Hong Kong’s working mothers are choosing to take advantage of flexible working and/or part time positions following their return from maternity leave, according to new research by Robert Half.
The research is based on a response from 100 HR directors in Hong Kong to a survey developed by Robert Half.
Three out of four (74%) of those polled said it was common for female employees to move into part-time and/or flexible working roles upon their return from maternity leave.
This trend was particularly pronounced at large firms, where 86% of HR directors said that employees would return into roles with more parent-friendly conditions.
“It is encouraging to see employers’ willingness to adopt flexible working schedules for their staff allowing more women to be a professional and a parent simultaneously," says Pallavi Anand, Director of Robert Half in Hong Kong. "The percentage of women who are returning to work in Hong Kong following maternity leave has traditionally been higher than other jurisdictions because of the availability of affordable healthcare in the region.”
The trend for flexible working conditions seems to be taking off in Hong Kong as it is globally because of the shift to try and encourage women into more senior positions and on executive boards whilst being able to maintain a healthy work/life balance.
In addition, half (50%) of the HR directors polled said their companies offered part time of job share opportunities for new mothers and a further 14% said they are planning to implement these initiatives in a bid to retain employees.
Similarly, nearly half (49%) said they offered flexible working conditions and 12% said they plan to add flexible working initiatives.
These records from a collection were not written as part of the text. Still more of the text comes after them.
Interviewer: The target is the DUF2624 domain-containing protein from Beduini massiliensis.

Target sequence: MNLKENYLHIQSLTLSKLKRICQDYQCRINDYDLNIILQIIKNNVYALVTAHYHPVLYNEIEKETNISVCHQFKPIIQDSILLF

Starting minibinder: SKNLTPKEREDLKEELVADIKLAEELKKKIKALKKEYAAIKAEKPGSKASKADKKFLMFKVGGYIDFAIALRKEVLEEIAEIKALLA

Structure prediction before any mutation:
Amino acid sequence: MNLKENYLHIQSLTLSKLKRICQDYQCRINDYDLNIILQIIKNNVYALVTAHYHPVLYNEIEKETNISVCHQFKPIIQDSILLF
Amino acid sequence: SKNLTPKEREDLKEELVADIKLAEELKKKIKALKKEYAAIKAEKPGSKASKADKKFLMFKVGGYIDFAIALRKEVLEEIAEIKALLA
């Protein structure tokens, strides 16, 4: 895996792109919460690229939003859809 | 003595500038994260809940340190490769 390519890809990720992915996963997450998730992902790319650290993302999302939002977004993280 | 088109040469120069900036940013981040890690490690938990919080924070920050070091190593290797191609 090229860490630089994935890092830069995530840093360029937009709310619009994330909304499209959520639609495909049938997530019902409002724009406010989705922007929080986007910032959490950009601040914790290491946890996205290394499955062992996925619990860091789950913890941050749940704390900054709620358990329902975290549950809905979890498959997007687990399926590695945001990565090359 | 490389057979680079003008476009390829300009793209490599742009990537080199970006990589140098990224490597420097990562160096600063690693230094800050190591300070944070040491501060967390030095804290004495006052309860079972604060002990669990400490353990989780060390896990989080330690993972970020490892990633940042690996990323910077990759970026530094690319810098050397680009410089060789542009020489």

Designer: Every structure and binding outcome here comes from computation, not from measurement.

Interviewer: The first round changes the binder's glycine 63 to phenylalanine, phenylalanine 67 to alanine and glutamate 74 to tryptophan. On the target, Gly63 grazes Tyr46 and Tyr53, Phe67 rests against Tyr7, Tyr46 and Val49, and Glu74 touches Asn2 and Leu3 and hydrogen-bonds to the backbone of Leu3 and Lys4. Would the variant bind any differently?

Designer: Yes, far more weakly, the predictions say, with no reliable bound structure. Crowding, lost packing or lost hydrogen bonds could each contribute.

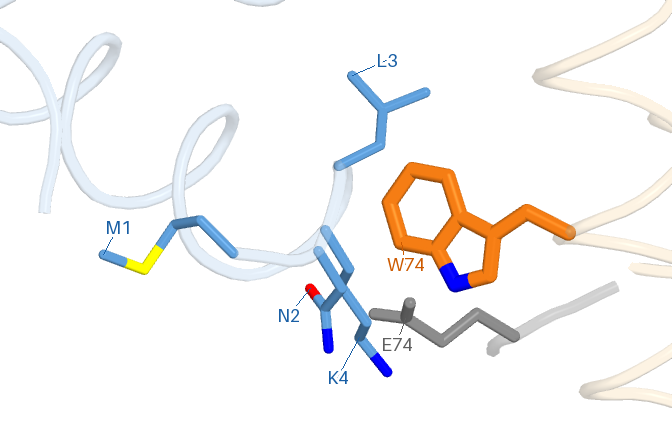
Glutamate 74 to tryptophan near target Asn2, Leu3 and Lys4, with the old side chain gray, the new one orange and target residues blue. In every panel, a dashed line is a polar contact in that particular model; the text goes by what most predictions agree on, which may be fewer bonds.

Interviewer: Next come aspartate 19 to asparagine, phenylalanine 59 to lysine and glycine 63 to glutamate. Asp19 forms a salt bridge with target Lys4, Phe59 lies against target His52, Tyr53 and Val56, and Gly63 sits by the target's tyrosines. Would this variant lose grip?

“Companies are waking up to the fact that to retain skilled women in the workforce, they need to offer more than good compensation packages," adds Anand. "Flexible working and part time or job share opportunities are the tip of the iceberg – our survey also shows Hong Kong companies have or are planning to introduce: onsite childcare services, family health and dental plans, and telecommuting – to hold on to valuable female employees.”